:: Work to be completed ::
Copy every line of the records below that holds the word "metal".

:: Working data ::
——————————

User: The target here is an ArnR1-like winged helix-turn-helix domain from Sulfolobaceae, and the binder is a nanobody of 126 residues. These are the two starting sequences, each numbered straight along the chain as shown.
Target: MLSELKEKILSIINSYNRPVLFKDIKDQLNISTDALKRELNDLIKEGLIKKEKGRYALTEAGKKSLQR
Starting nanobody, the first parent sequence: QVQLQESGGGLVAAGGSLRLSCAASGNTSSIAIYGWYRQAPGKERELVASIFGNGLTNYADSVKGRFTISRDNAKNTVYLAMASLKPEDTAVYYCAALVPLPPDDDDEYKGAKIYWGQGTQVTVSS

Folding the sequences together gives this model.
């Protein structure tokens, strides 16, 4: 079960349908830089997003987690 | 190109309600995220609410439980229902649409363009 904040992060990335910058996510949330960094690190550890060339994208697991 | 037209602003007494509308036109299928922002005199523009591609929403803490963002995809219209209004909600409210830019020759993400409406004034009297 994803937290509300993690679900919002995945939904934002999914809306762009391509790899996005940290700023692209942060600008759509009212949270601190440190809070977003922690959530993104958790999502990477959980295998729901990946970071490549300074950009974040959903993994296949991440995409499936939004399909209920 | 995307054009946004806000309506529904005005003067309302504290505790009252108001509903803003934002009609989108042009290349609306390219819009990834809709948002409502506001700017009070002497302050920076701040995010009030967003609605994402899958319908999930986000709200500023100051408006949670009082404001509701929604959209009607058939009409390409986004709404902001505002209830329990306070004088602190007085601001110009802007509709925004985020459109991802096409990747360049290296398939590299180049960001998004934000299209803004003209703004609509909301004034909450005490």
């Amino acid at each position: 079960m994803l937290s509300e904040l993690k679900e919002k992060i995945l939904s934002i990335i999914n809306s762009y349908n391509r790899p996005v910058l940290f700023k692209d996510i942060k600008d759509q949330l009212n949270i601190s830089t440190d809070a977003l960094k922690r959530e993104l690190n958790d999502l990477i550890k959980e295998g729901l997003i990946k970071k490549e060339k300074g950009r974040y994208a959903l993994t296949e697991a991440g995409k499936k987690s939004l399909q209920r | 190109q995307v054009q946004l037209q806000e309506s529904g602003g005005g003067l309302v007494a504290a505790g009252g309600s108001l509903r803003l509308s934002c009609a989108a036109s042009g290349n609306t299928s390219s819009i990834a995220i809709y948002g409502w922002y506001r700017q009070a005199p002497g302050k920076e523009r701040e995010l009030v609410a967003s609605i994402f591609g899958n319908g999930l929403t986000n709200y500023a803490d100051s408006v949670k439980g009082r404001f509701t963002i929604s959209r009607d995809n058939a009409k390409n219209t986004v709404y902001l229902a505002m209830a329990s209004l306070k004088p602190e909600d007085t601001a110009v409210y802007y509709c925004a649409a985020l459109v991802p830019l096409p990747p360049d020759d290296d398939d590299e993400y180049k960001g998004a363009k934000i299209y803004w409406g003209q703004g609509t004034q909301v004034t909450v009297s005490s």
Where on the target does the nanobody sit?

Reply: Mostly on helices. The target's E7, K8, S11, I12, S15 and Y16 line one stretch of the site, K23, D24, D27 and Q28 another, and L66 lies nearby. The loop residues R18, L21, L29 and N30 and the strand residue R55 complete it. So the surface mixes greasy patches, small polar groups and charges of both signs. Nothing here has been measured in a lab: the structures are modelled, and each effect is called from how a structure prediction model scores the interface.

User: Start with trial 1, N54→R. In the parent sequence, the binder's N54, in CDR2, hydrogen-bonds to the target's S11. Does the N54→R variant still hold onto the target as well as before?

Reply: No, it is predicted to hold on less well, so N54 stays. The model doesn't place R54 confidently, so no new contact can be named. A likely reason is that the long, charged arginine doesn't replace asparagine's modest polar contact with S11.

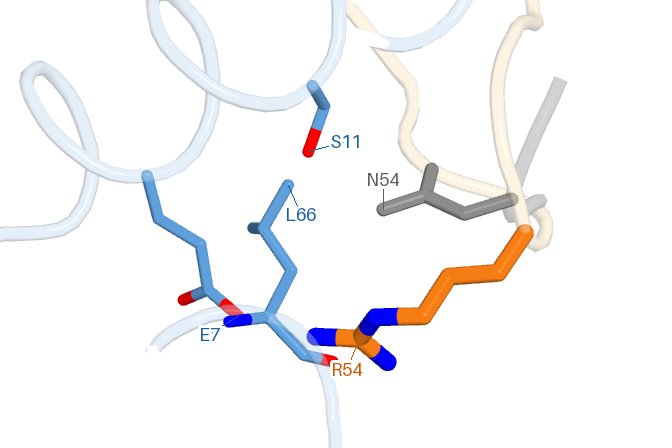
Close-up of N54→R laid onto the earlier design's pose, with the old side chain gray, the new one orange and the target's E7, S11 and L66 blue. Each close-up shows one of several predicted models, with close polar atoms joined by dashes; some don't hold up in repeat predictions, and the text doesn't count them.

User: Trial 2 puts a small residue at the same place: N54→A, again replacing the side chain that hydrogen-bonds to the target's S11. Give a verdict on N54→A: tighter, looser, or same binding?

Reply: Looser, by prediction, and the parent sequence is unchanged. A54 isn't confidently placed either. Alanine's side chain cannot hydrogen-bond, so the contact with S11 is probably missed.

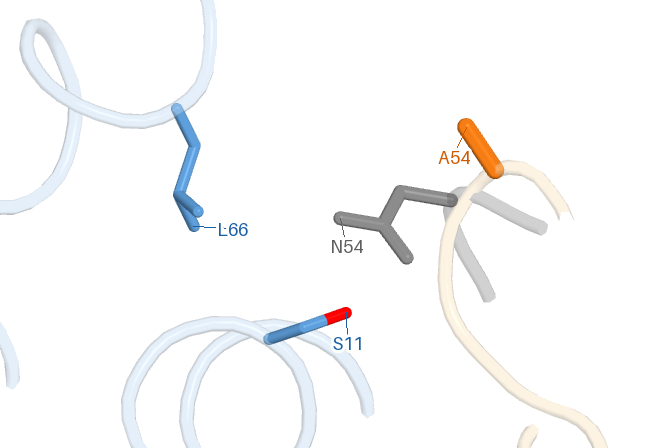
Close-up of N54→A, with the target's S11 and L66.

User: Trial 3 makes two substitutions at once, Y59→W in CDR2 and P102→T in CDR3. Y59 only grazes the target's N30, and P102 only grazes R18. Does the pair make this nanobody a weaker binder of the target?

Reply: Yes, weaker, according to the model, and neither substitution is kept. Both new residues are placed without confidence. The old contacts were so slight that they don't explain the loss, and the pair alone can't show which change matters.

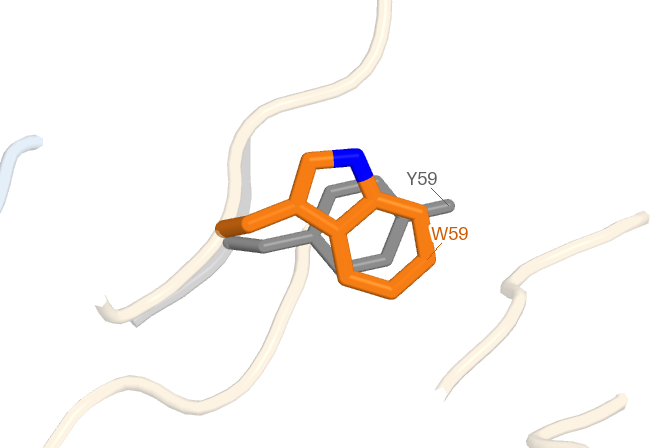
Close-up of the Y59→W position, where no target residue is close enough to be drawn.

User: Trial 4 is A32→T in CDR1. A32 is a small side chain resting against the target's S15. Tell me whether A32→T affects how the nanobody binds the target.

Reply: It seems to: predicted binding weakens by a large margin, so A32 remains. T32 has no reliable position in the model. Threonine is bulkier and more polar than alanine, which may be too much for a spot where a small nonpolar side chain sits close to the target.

——————————

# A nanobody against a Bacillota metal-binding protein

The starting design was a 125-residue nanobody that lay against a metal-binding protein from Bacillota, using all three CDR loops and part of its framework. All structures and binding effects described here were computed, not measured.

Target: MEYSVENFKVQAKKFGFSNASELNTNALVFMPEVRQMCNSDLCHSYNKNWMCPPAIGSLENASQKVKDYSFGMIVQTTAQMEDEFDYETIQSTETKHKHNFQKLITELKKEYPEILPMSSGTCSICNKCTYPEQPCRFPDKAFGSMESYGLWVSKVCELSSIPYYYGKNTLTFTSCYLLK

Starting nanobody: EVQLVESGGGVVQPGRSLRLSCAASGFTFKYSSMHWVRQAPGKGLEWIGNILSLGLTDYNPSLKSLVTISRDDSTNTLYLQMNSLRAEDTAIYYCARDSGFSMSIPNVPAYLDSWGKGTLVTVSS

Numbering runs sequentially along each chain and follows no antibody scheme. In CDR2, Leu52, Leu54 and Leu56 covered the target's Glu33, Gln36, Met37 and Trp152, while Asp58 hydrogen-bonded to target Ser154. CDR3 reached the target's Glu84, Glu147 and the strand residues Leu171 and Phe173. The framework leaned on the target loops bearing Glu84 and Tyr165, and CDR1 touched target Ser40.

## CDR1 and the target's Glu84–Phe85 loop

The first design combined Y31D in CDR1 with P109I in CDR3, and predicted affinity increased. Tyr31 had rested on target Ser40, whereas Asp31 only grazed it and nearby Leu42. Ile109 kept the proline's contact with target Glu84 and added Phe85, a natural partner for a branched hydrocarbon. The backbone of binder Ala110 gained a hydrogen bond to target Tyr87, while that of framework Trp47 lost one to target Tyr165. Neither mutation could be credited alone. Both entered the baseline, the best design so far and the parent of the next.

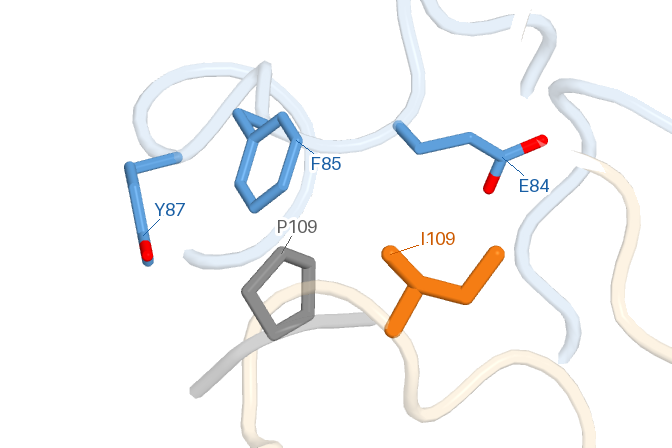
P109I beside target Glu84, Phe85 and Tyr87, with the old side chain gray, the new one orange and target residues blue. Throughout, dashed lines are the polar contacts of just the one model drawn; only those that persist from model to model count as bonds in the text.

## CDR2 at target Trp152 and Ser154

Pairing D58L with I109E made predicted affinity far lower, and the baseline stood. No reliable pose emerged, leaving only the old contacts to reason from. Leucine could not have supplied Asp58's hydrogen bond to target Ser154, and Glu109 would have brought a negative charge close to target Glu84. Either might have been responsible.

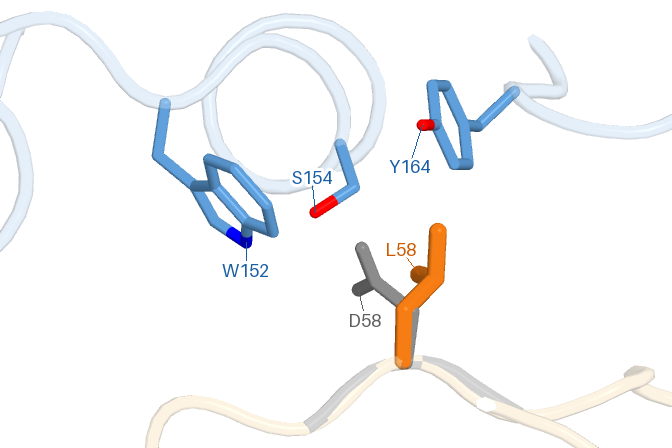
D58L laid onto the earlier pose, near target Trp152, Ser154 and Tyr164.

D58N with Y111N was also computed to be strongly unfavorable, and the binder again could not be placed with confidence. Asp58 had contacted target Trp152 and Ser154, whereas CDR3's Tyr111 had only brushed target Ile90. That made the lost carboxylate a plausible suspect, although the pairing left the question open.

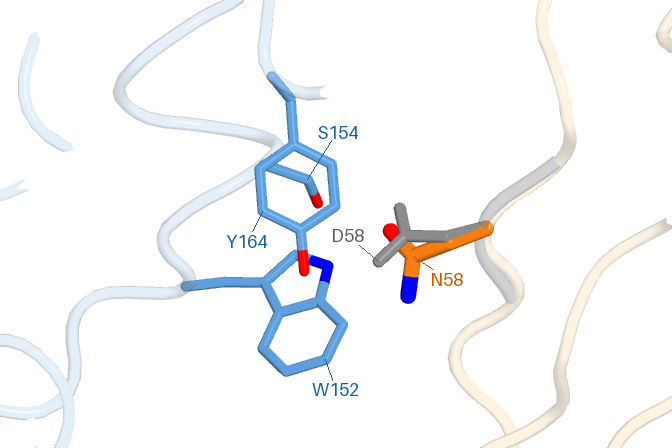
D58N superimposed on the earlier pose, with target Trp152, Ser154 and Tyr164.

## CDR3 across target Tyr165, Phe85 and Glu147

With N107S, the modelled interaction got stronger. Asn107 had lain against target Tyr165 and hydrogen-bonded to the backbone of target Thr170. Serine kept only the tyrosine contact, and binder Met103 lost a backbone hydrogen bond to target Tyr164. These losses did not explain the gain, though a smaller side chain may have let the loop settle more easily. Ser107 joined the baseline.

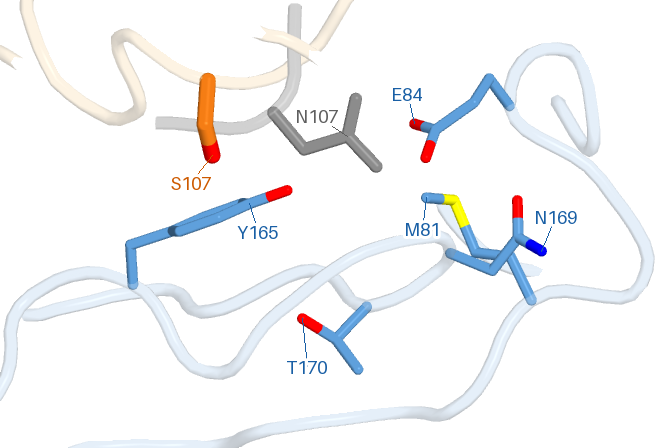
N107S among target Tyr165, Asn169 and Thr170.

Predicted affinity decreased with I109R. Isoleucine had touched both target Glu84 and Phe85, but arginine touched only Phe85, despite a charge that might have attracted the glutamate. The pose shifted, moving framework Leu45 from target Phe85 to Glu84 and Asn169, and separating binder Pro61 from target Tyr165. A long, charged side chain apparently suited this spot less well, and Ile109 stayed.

——————————

:: Exercise response ::
# A nanobody against a Bacillota metal-binding protein
The starting design was a 125-residue nanobody that lay against a metal-binding protein from Bacillota, using all three CDR loops and part of its framework. All structures and binding effects described here were computed, not measured.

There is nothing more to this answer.